Тронулись утром, размахивая саблей с привязанной к ней белой тряпицей. Не помогло. Чужой лагерь заулюлюкал и, размахивая сабельками, и пуская стрелы, весь устремился навстречу. Залп из двенадцати мушкетов половину наступающих смёл, но не остановил. Когда степняки приблизились на расстояние пистолетного выстрела, ещё один залп дали. На лошадях осталось двое, они пытались быстро развернуться и удрать, но в коней из арбалетов попали и те кувыркнулись. Оглушённые воины хоть и зыркали глазами исподлобья, но себя связать позволили. Спрашивается, чего стреляли и улюлюкали, мирно ведь с белым флагом ехали. Из дальнейшего "разговора" выяснилось, что это опять торгуты. Разведка очередная. Ищут ногаев. Вот, что с ними делать? Точно придётся весь вершиловский полк приводить и разборки по полной программе устраивать. Иначе этих горячих парней не остудить. Пока дали по коню и отпустили, чтобы эти "разведчики" своего великого Хо‑Урлюка хана торгутов и потомка сотрясателя вселенной великого Темучина оповестили, что второй раз его люди нападают на людей князя Пожарского, и второй раз он их бьёт. Если будет третье нападение, то князь Пожарский соберёт все свои войска и истребит всех, до последнего старика, торгутов. Поэтому, прежде чем на кого‑нибудь напасть, пусть спрашивают, не люди ли это князя Пожарского.
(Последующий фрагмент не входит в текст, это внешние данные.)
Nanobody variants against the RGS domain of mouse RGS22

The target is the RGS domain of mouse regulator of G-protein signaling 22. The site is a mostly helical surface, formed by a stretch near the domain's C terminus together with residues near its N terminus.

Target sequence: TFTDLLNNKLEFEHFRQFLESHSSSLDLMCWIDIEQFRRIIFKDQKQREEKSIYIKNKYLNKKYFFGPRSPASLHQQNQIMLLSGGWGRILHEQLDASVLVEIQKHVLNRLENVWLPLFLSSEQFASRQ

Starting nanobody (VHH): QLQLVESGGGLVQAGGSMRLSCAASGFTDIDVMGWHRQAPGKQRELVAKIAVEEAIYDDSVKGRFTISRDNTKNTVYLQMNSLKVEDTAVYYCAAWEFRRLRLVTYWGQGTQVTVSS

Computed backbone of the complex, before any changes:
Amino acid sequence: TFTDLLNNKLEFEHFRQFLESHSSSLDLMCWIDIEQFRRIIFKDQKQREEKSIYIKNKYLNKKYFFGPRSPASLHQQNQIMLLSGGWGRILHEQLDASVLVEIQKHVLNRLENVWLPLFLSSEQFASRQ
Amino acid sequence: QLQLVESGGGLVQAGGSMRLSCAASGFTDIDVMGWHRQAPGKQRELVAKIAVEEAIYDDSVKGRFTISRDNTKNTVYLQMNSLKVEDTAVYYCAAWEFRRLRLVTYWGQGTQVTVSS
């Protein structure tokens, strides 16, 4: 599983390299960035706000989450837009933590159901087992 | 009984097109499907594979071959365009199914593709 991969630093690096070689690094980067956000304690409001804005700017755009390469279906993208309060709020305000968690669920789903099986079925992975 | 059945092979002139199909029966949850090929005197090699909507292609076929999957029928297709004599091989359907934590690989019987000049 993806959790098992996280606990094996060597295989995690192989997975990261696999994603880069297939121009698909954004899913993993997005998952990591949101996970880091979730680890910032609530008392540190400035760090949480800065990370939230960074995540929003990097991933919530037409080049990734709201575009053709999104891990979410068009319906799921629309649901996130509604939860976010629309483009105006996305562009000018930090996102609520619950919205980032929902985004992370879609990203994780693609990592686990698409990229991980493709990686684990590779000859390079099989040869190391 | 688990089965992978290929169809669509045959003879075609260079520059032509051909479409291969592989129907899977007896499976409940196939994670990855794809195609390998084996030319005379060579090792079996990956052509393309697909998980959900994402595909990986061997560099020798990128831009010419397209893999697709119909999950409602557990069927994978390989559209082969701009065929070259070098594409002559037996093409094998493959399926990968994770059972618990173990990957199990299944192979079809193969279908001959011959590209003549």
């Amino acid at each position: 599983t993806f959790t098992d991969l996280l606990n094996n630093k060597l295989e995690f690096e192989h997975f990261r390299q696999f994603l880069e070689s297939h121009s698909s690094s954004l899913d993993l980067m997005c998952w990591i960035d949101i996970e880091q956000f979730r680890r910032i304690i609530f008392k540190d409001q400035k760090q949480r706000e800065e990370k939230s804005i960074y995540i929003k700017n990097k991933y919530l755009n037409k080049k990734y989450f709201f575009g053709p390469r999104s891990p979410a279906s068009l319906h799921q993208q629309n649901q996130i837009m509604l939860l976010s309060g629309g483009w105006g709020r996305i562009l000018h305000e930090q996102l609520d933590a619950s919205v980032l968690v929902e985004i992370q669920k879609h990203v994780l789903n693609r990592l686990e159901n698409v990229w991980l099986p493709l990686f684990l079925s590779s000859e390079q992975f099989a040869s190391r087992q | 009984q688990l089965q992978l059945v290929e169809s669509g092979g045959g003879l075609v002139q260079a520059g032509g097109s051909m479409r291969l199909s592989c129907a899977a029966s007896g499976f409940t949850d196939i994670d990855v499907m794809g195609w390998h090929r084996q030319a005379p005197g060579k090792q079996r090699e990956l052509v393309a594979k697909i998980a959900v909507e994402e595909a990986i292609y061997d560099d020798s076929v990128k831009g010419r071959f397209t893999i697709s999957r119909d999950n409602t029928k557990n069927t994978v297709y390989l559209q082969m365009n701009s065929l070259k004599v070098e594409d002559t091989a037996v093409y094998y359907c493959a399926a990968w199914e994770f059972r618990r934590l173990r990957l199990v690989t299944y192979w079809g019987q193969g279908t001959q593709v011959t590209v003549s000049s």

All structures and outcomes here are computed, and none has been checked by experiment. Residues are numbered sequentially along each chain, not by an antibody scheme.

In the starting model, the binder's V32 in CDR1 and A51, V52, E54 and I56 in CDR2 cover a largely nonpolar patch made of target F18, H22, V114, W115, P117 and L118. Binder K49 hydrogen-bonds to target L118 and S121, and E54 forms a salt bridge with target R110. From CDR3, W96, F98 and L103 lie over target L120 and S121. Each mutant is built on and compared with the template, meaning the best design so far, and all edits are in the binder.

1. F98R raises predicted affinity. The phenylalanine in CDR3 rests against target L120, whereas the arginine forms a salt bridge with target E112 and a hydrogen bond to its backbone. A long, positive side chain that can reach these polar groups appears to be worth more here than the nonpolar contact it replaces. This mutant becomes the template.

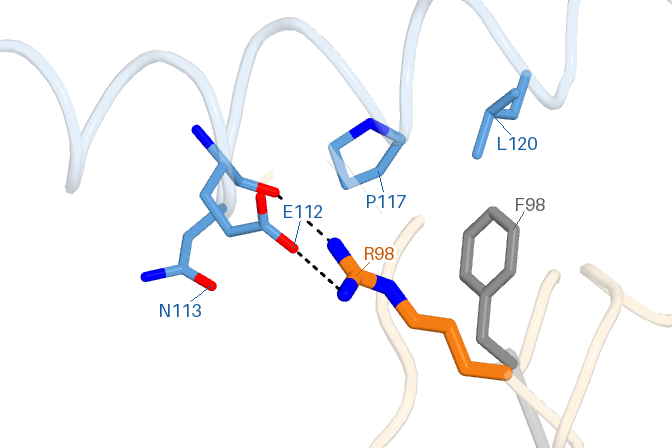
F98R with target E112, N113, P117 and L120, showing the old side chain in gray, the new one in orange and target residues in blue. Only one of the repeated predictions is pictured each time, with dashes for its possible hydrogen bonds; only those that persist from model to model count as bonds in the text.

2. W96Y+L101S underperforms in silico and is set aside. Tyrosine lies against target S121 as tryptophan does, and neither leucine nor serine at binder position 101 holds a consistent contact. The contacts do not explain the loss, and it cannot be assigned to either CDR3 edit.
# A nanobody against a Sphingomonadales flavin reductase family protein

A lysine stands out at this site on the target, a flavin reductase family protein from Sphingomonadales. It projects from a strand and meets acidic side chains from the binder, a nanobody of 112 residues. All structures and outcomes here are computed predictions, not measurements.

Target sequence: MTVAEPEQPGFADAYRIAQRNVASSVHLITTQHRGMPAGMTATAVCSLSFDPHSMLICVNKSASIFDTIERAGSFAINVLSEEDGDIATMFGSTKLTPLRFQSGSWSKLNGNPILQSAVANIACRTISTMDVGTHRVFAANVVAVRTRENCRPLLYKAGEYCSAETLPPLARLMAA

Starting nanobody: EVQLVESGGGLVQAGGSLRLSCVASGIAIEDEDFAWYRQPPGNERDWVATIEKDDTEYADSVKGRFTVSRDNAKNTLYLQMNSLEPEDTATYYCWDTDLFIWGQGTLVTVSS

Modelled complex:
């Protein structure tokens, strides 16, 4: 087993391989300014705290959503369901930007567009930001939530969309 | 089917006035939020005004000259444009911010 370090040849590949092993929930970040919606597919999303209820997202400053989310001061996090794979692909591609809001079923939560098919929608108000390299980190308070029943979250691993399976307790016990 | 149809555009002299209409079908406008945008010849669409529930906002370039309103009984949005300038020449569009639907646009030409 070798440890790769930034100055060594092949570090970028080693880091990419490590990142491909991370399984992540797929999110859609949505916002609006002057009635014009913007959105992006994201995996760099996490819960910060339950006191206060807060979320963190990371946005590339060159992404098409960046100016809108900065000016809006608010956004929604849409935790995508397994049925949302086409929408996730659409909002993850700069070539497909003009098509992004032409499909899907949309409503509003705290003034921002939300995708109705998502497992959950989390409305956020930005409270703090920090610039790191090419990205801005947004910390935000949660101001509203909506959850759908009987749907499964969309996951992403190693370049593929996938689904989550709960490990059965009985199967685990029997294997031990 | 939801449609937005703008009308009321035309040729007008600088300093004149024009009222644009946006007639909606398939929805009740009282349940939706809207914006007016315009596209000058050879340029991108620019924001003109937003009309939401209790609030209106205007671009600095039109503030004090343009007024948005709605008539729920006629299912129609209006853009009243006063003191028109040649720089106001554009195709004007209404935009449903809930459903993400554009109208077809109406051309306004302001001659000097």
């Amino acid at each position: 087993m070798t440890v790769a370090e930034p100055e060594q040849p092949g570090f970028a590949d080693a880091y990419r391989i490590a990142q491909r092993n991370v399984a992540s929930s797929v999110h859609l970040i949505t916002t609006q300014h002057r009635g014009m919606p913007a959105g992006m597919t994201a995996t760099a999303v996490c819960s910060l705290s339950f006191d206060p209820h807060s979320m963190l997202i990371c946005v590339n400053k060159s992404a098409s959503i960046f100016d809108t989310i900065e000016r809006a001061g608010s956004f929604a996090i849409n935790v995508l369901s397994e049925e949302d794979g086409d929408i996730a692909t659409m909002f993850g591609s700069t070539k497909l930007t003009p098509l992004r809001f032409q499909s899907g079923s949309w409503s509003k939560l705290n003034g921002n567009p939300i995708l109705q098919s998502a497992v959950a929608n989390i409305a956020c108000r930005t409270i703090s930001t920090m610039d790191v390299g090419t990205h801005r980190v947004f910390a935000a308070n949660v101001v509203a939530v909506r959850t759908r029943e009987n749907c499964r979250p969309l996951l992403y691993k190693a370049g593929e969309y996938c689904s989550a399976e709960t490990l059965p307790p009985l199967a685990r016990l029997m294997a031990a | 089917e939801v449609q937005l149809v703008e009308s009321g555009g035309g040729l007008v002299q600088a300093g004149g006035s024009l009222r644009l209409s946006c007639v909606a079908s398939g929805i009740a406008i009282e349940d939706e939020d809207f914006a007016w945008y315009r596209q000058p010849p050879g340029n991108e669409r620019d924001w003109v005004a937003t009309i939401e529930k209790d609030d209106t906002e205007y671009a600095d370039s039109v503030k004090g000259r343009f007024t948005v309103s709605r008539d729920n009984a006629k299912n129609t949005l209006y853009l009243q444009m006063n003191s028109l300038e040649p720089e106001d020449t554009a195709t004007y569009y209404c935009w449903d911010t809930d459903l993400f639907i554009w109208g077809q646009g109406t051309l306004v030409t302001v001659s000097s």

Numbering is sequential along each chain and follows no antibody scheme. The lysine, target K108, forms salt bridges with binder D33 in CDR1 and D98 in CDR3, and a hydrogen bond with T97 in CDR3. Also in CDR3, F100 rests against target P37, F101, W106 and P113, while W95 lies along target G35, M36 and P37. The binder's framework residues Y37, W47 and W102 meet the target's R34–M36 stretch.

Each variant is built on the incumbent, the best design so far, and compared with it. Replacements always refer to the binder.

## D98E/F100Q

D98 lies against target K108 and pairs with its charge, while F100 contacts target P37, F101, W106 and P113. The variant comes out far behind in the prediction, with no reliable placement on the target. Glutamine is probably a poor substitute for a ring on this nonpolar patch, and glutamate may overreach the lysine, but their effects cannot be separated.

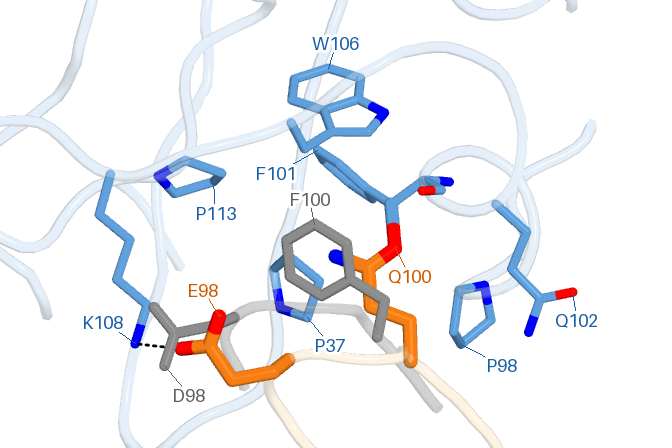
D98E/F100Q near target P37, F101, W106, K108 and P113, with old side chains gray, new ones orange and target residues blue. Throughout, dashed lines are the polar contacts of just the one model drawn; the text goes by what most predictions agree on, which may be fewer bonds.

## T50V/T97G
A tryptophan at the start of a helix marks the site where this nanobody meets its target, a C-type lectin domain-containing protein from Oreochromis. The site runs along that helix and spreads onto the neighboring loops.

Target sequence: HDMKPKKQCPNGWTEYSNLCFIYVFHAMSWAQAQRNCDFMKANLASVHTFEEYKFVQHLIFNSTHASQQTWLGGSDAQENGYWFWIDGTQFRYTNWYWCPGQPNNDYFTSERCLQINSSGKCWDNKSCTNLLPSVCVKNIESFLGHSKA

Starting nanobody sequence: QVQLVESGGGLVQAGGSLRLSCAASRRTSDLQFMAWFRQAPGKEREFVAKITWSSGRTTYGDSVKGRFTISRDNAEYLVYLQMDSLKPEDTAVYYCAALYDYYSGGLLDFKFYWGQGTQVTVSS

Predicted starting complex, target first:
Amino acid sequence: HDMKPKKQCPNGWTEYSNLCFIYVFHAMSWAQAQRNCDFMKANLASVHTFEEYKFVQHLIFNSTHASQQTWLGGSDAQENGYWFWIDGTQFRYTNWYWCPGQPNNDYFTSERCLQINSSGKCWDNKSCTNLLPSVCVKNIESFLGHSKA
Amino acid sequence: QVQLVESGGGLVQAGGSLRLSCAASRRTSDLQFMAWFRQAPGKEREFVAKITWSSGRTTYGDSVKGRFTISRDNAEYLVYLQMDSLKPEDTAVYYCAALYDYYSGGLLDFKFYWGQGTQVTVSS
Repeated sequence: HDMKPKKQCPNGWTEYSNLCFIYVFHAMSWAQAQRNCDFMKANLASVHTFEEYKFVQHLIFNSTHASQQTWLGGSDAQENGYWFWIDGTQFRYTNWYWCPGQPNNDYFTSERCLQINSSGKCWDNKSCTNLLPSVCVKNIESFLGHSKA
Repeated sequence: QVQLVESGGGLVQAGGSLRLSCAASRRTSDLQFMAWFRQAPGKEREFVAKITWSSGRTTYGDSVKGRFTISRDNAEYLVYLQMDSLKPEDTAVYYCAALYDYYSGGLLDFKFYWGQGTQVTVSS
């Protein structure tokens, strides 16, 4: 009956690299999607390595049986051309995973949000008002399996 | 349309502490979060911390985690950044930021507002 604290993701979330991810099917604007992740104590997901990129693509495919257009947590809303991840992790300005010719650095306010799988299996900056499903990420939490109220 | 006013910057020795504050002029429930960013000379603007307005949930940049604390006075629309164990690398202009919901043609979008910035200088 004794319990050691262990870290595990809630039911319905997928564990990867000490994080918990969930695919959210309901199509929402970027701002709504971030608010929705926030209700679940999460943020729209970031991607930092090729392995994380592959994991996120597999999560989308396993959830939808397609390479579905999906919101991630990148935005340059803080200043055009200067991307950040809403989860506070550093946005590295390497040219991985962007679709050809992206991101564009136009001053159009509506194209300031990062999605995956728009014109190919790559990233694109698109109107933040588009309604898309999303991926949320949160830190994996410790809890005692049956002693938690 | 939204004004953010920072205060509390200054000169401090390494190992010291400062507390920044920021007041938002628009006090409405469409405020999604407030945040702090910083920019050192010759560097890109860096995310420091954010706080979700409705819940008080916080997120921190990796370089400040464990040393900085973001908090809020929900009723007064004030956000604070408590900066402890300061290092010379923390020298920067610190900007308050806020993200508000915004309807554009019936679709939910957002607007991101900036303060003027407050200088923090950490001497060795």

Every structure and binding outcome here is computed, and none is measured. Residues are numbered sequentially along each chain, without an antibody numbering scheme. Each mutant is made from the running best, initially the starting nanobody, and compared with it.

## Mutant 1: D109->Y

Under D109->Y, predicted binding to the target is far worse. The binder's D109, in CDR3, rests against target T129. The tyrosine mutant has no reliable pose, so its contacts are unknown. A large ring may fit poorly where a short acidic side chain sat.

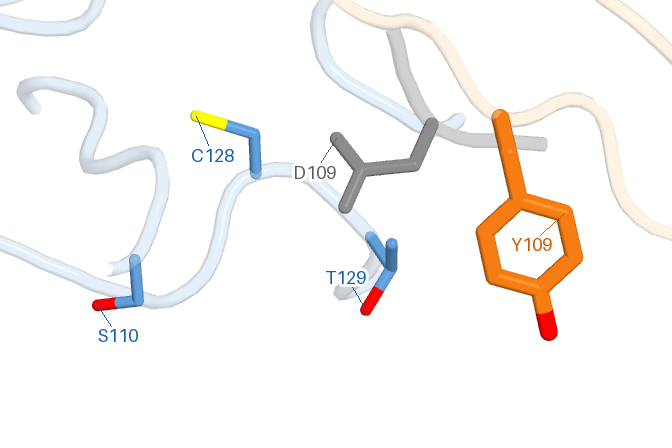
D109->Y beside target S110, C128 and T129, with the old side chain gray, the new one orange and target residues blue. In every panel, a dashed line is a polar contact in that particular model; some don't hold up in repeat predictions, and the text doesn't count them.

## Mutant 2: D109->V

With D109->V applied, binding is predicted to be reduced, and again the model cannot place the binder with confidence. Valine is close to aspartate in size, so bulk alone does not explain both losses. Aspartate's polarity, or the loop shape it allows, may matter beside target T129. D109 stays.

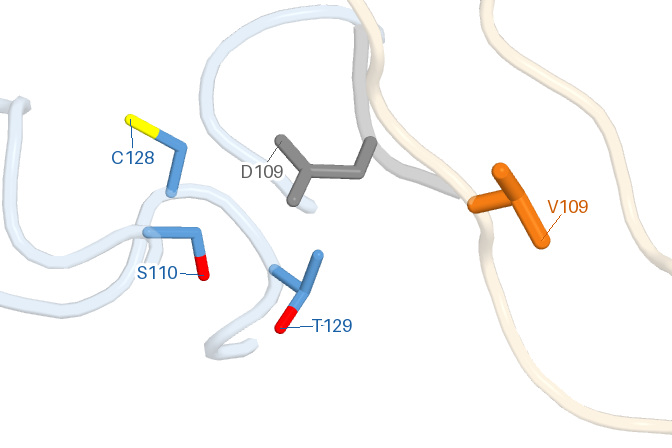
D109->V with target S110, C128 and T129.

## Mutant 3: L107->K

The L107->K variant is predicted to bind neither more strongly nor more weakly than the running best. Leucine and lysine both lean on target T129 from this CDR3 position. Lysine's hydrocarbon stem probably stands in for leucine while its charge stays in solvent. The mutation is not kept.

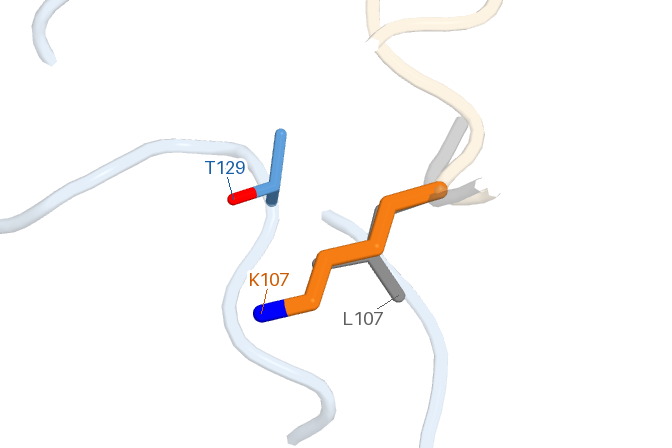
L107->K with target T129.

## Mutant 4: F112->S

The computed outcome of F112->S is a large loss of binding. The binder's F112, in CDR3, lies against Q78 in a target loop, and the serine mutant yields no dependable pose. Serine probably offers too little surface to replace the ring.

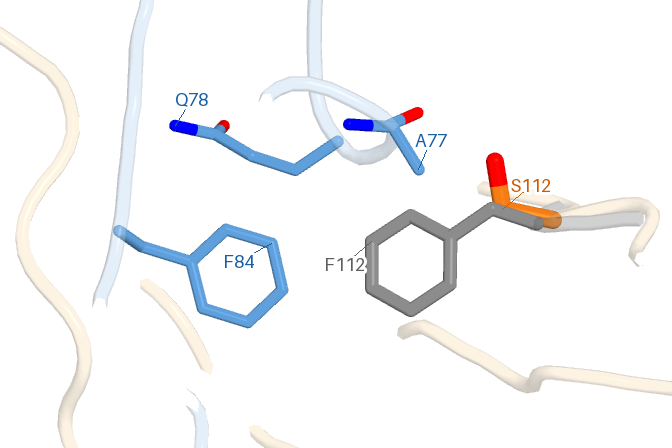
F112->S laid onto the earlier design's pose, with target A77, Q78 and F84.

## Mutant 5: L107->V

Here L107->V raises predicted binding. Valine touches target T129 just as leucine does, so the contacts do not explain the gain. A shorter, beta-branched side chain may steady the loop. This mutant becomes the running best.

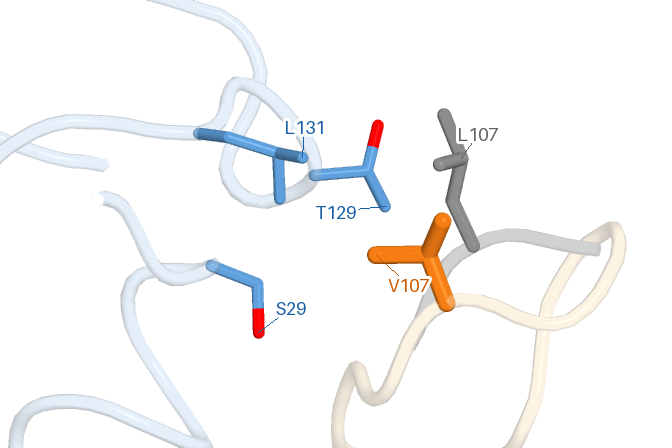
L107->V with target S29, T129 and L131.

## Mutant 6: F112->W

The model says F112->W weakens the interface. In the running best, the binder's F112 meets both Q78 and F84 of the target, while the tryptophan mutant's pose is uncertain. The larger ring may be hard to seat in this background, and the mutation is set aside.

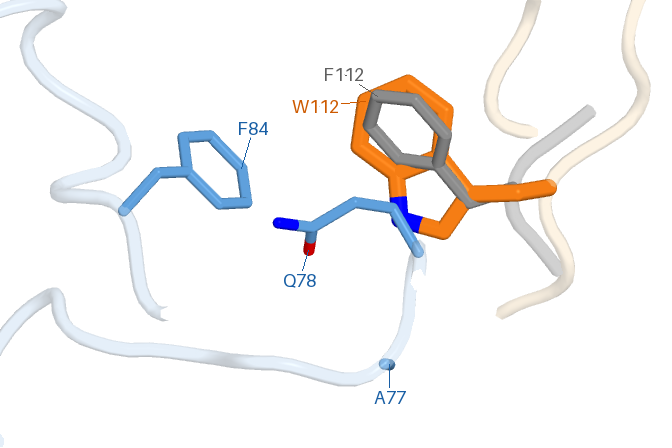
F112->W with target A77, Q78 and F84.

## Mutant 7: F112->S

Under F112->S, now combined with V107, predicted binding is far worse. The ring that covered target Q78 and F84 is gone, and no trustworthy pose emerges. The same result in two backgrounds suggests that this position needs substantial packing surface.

В успех этой дипломатической миссии Пётр верил слабо. Он отлично понимал, что степняки на такую угрозу, скорее всего, не поведутся. Ну, хоть совесть будет чиста. Предупредил ведь.

Событие девяносто четвёртое

Ян Баптиста ван Гельмонт завёл в последние полгода себе привычку. Он садился к камину, наливал в бокал из стекла, что производили в Пурецкой волости, испанского сухого красного вина и читал письмо от князя Пожарского из этой самой волости. Вино могло быть разным. Было вкусное, было не очень. Один раз оказался почти уксус. Погода могла меняться, сейчас был разгар лета и только что прошёл дождь, свежий ветер дул с побережья. Хорошая погода. А мог быть мокрый снег или просто блёклый пасмурный день. Только письмо было всегда одно и то же. Его звали переехать в Российскую империю, в Пурецкую волость, в село Вершилово. Там ему дадут дом, слуг, если у него их нет, кабинет в Академии Наук и возможность заниматься наукой, его любимой химией и медициной. Правда, там ещё нужно будет учить детей в школе, но в этой же школе учат детишек и Кеплер и Майр и Мёстлин и Симон Стивен и Исаак Бекман и даже знаменитый художник Рубенс. Ни один университет в Нижних землях, да и нигде в Европе не может похвастать таким набором учителей. Только это далеко не все имена, там есть и известный всему просвещённому миру математик и поэт Клавдио Акиллини, есть известнейший математик и механик Йост Бюрги, есть доктор Антуан ван Бодль, ученик самого Амбруаза Паре. Там, в этом Вершилово, собрались уже практически все самые известные профессора и учёные, самые известные художники, лучшие музыканты и композиторы. Вот только его Яна Баптисту, да может ещё Галилея не хватает. И туда продолжают съезжаться и учёные, и художники, и литераторы и архитекторы. А ещё в этой школе могут учиться и его дети.